Performance Checklist: The 10 Most Important Measures
For an immediate start with performance optimization, we recommend this prioritized checklist: (1) Test your website on PageSpeed Insights – mobile and desktop. (2) Identify your LCP element and optimize it (WebP, preload, fetchpriority). (3) Compress all images and use responsive srcset. (4) Enable Gzip/Brotli compression on your server. (5) Set correct Cache-Control headers for static assets. (6) Load third-party scripts asynchronously. (7) Eliminate render-blocking CSS and JavaScript. (8) Define width/height for all images. (9) Use a CDN for static assets. (10) Implement lazy loading for images below the fold.
Those who consistently implement these 10 measures will achieve a PageSpeed score of 80+ on mobile in most cases – a value that fewer than 30% of Swiss SME websites achieve. That alone can mean a significant ranking advantage over the competition.
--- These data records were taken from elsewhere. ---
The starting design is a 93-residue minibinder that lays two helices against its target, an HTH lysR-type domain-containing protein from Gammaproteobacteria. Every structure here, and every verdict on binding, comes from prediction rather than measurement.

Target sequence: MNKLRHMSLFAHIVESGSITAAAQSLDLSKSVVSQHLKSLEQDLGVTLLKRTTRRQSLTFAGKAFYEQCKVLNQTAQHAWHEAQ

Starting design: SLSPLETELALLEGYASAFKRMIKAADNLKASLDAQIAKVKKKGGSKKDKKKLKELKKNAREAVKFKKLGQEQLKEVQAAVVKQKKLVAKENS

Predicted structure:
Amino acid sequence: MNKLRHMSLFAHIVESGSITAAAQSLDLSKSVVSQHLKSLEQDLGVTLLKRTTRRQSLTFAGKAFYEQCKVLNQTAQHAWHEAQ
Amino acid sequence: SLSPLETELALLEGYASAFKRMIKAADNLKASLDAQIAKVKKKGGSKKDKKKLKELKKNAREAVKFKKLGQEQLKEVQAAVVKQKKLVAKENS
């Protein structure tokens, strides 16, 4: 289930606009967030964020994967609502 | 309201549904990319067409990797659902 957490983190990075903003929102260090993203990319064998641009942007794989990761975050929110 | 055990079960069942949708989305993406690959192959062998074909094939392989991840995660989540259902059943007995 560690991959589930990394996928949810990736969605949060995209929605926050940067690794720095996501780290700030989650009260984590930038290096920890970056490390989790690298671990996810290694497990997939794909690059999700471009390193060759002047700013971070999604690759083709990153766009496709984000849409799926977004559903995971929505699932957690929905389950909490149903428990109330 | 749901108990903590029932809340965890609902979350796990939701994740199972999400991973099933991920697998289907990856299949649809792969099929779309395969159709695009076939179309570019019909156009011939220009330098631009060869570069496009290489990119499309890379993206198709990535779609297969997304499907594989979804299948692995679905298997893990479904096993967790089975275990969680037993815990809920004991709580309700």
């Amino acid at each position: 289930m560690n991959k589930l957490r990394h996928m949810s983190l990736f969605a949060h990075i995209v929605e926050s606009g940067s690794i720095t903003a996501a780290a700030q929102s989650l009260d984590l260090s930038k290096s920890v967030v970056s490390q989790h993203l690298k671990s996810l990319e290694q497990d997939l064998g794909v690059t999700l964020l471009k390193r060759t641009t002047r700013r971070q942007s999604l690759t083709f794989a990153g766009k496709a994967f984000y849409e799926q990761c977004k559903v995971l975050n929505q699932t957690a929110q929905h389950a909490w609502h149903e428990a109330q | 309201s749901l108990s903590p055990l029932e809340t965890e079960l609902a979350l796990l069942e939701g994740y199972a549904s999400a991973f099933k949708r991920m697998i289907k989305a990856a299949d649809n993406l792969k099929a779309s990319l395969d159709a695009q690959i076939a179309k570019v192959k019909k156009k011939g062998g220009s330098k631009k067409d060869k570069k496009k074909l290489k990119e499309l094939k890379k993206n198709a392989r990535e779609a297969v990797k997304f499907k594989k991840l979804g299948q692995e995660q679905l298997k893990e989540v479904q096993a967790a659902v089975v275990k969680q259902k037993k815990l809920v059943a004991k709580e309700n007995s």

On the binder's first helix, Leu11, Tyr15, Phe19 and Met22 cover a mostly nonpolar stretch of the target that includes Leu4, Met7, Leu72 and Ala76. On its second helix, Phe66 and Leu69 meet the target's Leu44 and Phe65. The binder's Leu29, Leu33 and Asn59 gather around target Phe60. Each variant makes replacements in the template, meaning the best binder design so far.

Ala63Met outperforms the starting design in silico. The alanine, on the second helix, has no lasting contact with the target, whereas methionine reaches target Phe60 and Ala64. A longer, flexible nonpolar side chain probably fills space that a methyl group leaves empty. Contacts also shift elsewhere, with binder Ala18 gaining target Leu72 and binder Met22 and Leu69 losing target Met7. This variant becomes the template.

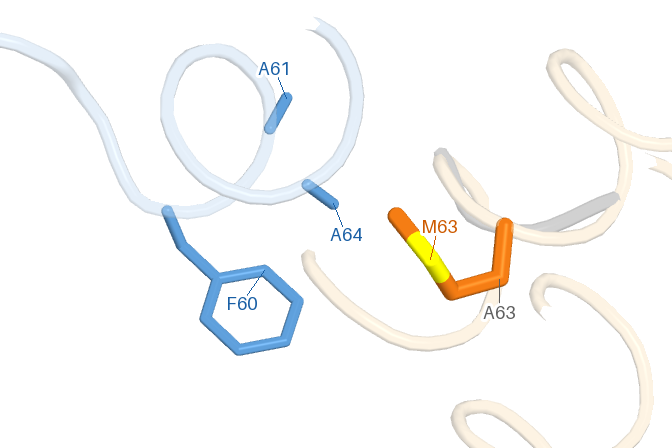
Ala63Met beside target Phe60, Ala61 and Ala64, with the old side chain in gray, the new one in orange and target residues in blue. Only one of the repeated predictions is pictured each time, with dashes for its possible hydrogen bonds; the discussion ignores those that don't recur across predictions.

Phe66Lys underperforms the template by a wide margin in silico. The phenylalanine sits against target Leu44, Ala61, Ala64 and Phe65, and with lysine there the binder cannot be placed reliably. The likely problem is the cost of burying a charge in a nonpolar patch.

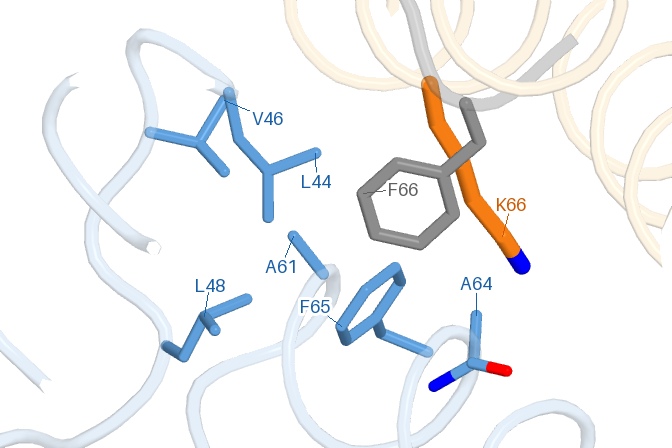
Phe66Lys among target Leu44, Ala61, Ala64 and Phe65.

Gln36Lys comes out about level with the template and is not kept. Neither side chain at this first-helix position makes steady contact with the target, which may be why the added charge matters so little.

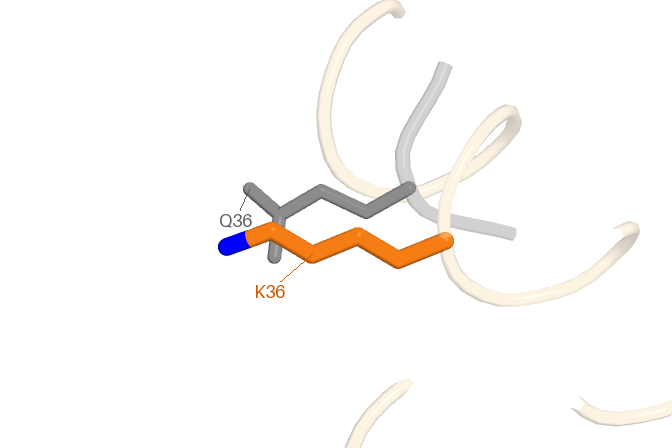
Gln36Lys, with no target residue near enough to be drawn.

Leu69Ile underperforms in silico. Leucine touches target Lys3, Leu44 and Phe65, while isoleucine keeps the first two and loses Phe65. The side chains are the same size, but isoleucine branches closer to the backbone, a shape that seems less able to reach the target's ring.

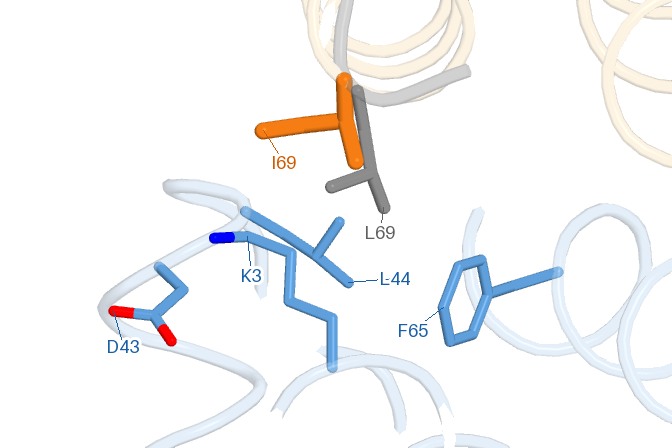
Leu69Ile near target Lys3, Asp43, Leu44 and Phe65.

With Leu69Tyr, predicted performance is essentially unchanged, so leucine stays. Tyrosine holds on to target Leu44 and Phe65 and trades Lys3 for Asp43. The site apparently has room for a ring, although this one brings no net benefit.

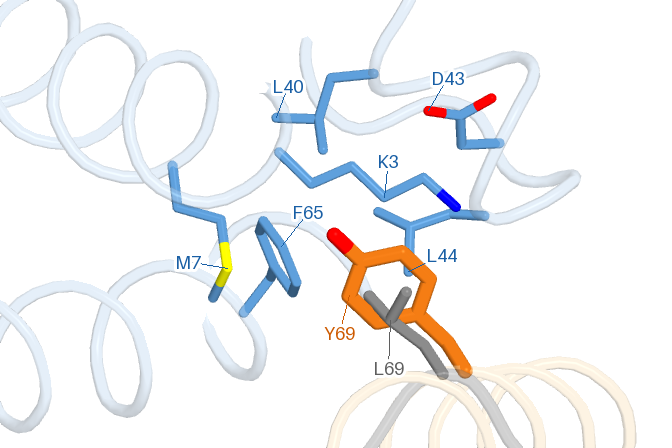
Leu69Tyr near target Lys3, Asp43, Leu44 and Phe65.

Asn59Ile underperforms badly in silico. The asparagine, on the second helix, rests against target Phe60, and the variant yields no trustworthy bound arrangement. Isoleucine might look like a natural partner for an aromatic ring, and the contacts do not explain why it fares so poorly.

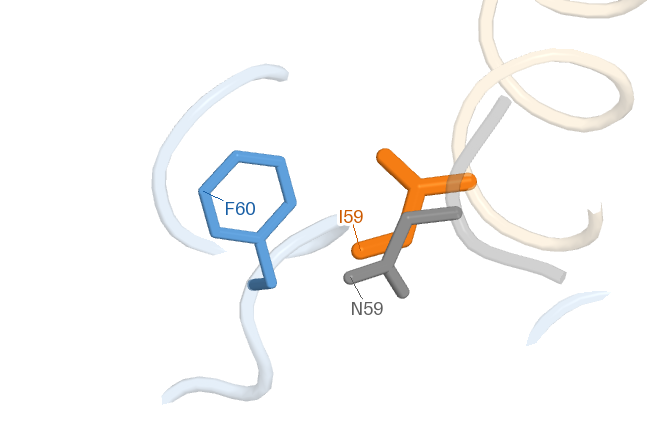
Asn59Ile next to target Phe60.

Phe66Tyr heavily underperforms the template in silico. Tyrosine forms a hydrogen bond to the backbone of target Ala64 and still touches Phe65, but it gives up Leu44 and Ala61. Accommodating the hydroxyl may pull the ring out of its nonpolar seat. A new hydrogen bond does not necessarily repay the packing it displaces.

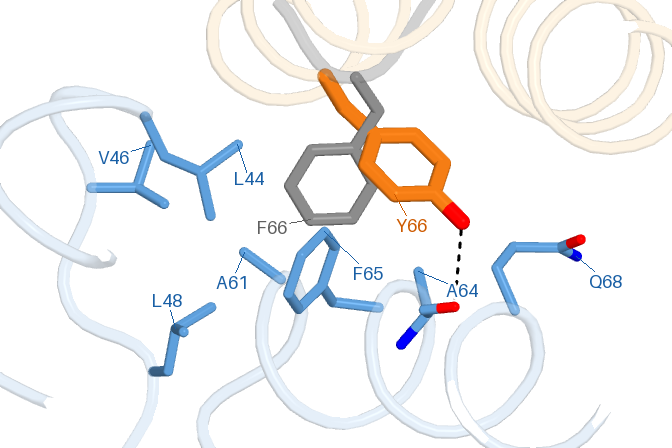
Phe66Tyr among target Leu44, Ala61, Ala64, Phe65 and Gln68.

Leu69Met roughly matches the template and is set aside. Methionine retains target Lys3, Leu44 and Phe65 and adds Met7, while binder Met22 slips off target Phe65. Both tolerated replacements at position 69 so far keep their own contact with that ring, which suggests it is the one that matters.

Edge Computing and CDN Strategy for Switzerland
For Swiss websites, a CDN strategy with edge nodes in Zurich, Frankfurt and Amsterdam is recommended – these three locations cover 95% of Swiss users with under 10ms latency. Modern CDN providers like Cloudflare, Fastly or Vercel Edge Network offer automatic image optimization at the edge (WebP/AVIF conversion, resizing), edge caching for static and dynamic content, DDoS protection and WAF (Web Application Firewall) as well as HTTP/3 and QUIC protocol for faster connections. For a typical Swiss SME website, a CDN reduces the average loading time by 40–60% – especially for visitors outside the server location. The cost: CHF 0–50/month for most SME websites, which offers an excellent price-performance ratio given the performance gains.
Performance Monitoring: Continuous Optimization
A one-time optimization is not enough – performance must be monitored continuously. Recommended tools for Swiss SMEs: Google Search Console (Core Web Vitals Report, free), Google Analytics 4 (loading times by page, device, location), PageSpeed Insights (monthly checks of the most important pages) and Lighthouse CI (automated performance tests with every deployment). Set performance budgets: Maximum page size (e.g., 500 KB for mobile landing pages), maximum loading time (e.g., LCP under 2.5 seconds), maximum number of HTTP requests (e.g., under 30 per page). This ensures that new content or features don't gradually degrade performance – a common problem with growing websites.
Optimize Loading Time: What You Should Do Now
Optimizing loading time is one of the few measures that simultaneously improves SEO, conversion rate and user satisfaction. For Swiss SMEs that want to compete for local and national rankings, a fast website is not a luxury – it's the minimum. The investment pays off in most cases within months, through better rankings, higher conversion rates and happier customers.